■ **TASK**:
Copy out nothing but the line containing "Asn48Gln near target" and the lines that follow it to the end of the entries, exactly as they stand.
Segment Start: INFORMATION PROVIDED
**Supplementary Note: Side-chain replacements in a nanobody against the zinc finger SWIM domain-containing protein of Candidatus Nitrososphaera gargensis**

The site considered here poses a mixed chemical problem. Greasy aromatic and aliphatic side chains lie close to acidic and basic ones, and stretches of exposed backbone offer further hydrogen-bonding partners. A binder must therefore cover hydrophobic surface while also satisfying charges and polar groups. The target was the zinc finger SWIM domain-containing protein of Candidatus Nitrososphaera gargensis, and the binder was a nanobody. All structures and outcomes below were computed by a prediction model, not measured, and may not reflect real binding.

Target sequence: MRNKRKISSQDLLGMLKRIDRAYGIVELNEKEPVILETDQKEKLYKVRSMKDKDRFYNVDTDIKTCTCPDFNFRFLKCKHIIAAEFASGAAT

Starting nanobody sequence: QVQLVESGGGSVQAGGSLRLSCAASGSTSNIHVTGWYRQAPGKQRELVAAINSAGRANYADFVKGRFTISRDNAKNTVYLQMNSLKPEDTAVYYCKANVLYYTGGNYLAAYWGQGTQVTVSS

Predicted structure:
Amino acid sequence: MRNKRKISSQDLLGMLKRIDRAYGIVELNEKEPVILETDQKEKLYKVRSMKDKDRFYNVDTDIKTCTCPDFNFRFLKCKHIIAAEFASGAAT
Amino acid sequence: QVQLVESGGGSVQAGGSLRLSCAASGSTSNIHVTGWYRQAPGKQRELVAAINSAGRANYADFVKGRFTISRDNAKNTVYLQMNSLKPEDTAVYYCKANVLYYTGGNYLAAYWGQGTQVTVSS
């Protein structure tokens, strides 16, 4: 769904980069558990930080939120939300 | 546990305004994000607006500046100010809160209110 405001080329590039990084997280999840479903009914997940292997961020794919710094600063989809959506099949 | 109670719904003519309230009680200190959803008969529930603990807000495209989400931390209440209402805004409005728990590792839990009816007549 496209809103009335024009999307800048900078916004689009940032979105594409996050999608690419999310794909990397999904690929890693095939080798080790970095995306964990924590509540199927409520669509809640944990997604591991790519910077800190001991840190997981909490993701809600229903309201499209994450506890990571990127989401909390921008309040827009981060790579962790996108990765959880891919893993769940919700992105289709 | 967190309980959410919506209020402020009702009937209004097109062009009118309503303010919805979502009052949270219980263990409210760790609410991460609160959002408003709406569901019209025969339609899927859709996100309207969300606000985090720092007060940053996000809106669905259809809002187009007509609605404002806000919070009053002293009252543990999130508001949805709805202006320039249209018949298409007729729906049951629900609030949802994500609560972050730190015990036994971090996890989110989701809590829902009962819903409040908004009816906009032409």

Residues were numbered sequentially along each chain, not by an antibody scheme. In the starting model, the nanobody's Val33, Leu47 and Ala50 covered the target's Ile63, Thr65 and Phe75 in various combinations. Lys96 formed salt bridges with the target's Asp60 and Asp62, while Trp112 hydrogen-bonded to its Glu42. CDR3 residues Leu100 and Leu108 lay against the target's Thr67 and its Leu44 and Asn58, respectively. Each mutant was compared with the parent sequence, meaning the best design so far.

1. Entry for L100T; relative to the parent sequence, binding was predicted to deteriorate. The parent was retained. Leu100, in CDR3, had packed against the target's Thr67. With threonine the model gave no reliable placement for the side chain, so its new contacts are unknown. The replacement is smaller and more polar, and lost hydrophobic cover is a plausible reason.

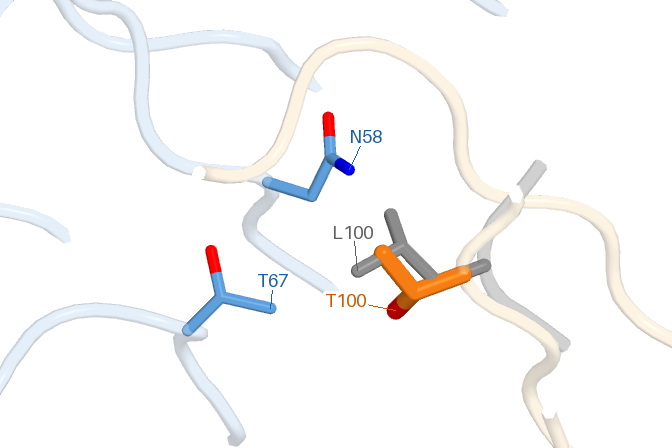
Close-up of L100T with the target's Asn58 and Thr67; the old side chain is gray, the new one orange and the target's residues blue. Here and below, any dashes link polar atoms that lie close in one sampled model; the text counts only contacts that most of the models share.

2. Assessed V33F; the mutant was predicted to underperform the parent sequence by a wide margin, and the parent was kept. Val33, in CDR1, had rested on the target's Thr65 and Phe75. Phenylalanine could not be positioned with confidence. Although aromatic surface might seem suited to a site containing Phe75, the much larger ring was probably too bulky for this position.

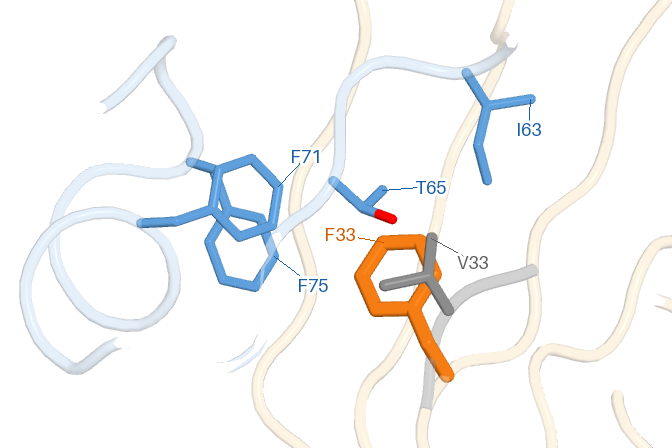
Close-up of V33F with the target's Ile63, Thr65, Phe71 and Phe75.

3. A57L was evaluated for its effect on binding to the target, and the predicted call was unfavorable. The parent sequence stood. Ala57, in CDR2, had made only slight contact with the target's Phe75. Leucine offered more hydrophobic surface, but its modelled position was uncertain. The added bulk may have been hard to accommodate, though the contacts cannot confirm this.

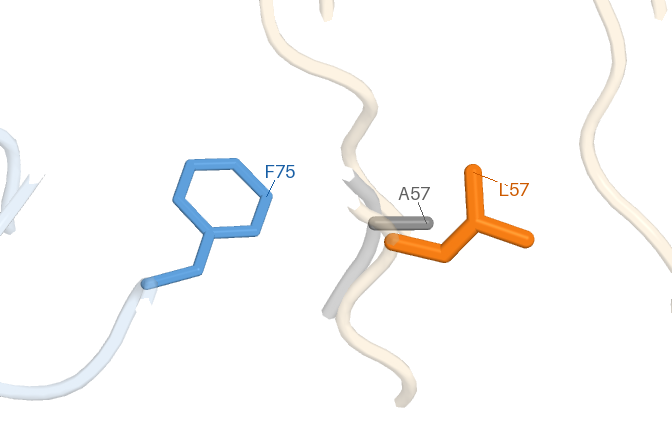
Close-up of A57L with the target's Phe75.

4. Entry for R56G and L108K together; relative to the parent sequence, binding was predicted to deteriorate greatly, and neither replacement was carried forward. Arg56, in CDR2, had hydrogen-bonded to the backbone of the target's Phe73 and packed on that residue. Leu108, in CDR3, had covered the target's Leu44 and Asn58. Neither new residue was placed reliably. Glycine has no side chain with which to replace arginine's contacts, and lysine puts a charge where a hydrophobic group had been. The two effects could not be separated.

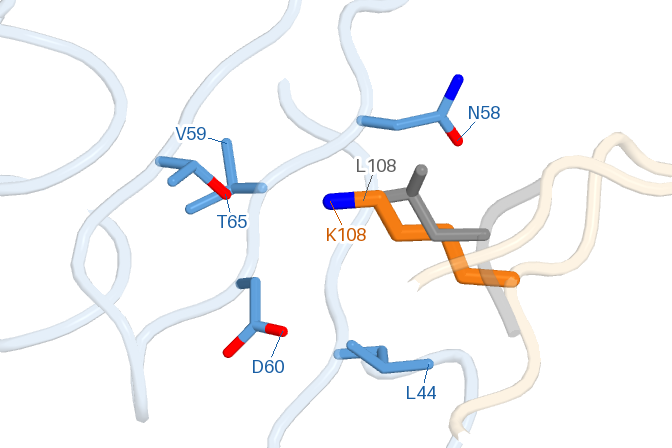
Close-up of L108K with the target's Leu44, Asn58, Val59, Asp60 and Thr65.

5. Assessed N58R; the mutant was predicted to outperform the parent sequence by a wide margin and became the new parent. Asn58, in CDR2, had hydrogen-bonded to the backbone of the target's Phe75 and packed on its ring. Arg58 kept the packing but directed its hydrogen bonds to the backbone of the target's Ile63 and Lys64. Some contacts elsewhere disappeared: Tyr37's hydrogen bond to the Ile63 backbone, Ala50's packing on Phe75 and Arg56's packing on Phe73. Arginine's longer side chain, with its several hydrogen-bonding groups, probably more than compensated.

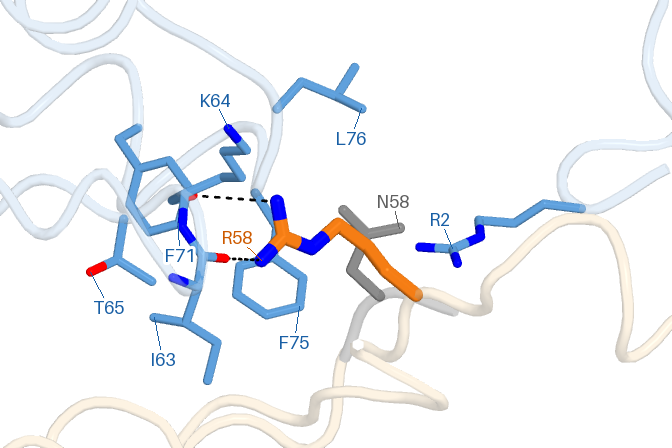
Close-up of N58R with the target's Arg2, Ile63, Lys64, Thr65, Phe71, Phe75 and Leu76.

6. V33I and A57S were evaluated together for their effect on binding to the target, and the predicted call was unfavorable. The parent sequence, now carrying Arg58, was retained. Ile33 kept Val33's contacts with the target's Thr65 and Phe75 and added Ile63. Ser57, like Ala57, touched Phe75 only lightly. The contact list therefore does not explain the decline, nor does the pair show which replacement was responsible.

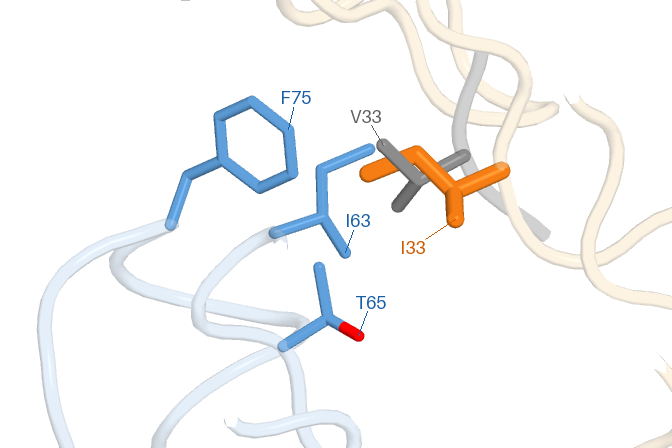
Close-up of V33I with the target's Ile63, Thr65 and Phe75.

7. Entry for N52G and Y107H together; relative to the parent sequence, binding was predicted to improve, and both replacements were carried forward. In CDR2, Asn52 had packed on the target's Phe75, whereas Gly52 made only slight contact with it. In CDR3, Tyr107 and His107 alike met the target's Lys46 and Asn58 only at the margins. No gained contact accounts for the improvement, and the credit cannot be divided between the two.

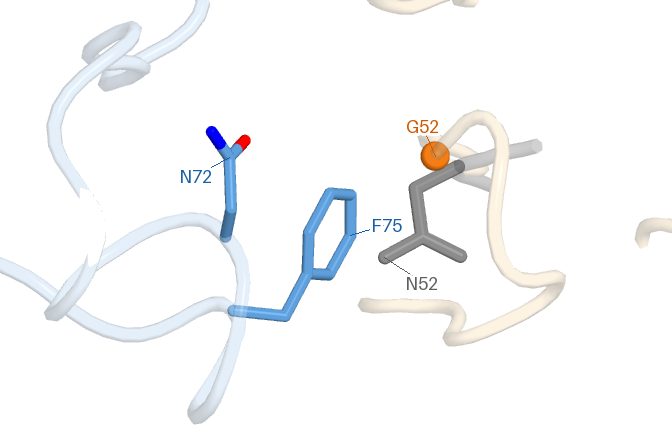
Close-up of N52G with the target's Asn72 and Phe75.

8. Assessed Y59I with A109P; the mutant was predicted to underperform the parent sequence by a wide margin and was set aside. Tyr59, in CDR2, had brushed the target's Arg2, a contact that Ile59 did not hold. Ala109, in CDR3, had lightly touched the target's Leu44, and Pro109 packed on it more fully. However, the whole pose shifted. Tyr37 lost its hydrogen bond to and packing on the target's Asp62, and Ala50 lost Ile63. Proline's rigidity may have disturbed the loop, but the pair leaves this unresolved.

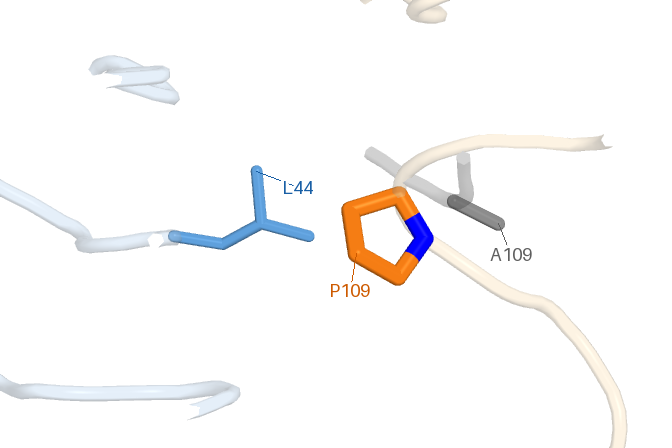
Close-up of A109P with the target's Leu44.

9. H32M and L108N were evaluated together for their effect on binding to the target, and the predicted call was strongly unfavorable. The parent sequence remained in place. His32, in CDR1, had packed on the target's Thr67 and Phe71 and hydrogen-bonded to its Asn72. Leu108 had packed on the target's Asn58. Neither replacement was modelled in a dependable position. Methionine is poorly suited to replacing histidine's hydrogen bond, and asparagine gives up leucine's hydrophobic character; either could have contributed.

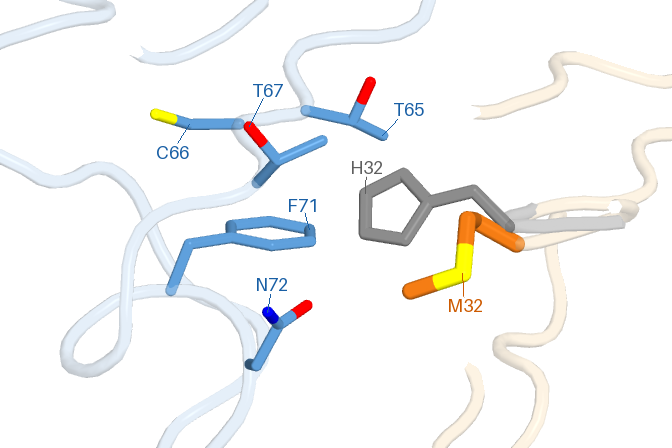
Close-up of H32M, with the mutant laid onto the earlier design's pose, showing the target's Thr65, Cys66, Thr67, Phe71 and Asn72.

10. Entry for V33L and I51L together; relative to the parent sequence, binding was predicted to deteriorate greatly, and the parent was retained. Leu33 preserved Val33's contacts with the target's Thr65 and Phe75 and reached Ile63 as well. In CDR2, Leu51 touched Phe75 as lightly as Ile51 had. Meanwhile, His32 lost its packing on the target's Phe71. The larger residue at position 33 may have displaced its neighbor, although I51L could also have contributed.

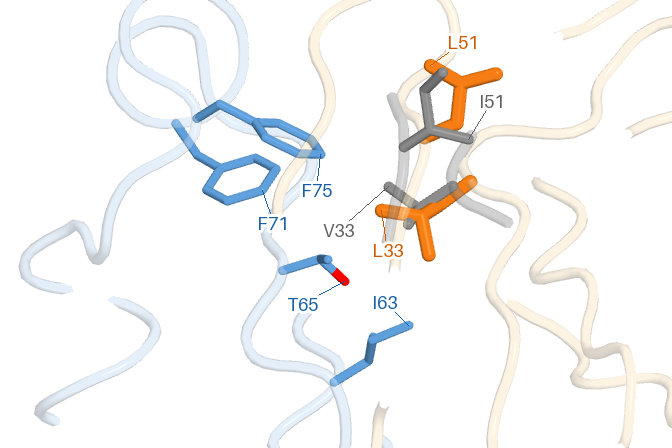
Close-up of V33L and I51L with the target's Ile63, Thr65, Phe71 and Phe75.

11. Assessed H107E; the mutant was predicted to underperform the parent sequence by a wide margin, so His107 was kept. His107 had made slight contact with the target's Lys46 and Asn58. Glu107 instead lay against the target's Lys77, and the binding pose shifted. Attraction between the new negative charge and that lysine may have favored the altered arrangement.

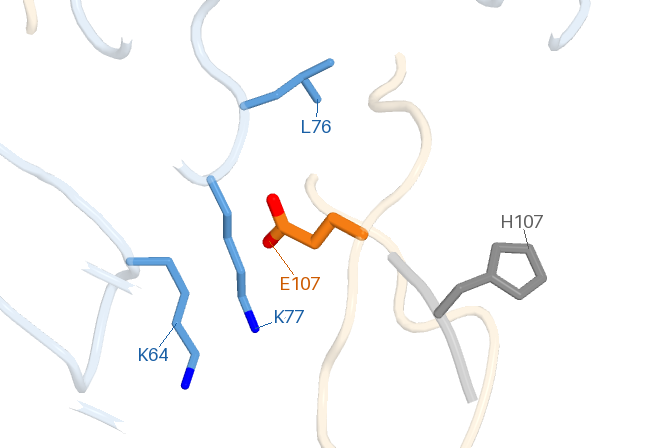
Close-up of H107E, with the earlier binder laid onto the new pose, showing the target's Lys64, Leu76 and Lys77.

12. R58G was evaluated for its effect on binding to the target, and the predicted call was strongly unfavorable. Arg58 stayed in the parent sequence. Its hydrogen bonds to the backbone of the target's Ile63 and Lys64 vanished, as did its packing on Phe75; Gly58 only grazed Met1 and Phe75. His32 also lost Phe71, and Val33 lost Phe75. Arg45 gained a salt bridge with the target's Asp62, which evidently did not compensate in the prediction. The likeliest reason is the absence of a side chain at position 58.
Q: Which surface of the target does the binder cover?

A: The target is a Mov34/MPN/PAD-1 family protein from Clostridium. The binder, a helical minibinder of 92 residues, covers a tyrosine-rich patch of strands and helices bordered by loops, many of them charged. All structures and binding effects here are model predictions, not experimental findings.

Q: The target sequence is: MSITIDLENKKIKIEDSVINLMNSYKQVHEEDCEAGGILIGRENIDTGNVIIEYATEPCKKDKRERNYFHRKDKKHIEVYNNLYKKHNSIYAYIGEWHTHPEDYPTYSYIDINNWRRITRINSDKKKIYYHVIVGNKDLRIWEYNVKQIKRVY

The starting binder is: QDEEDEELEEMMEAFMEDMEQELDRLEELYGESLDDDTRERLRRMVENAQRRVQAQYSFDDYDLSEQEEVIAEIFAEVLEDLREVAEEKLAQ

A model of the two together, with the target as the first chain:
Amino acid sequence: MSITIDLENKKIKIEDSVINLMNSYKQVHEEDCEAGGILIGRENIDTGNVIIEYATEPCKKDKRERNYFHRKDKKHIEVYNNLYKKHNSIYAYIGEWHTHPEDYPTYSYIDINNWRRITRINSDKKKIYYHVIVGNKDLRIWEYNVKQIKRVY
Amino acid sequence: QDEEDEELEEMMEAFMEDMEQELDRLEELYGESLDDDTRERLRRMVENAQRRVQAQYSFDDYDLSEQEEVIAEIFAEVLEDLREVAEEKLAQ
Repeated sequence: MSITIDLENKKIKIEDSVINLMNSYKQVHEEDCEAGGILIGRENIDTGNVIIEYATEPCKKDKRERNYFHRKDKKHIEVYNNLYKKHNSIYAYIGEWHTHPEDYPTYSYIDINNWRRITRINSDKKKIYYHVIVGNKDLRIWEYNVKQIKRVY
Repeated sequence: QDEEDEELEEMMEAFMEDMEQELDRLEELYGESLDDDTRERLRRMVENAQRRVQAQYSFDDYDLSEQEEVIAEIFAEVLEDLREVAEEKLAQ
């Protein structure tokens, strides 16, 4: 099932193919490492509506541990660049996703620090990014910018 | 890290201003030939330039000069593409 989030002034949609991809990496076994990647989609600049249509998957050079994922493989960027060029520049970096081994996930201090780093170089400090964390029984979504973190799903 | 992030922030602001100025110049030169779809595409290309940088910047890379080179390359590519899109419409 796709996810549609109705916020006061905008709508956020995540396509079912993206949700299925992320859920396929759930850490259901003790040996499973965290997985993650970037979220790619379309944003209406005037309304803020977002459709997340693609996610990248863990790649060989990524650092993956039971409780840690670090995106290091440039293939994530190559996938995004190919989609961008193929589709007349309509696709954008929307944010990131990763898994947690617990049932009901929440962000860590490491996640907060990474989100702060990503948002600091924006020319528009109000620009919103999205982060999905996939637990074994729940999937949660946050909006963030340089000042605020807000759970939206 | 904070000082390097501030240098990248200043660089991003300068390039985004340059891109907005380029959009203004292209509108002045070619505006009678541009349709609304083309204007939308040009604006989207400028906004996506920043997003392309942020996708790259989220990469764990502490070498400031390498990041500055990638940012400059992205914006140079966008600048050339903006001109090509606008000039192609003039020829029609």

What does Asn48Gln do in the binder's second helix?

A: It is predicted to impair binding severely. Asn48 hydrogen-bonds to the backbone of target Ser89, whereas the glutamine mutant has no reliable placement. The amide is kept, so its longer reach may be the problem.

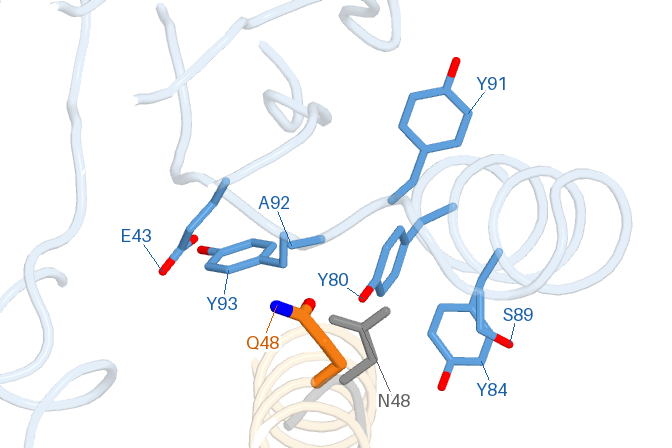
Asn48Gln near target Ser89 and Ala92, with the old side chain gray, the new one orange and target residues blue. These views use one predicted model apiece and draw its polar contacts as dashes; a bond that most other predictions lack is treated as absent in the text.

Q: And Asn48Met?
Segment End: INFORMATION PROVIDED
■ **RESPONSE AREA**:
Asn48Gln near target Ser89 and Ala92, with the old side chain gray, the new one orange and target residues blue. These views use one predicted model apiece and draw its polar contacts as dashes; a bond that most other predictions lack is treated as absent in the text.

Q: And Asn48Met?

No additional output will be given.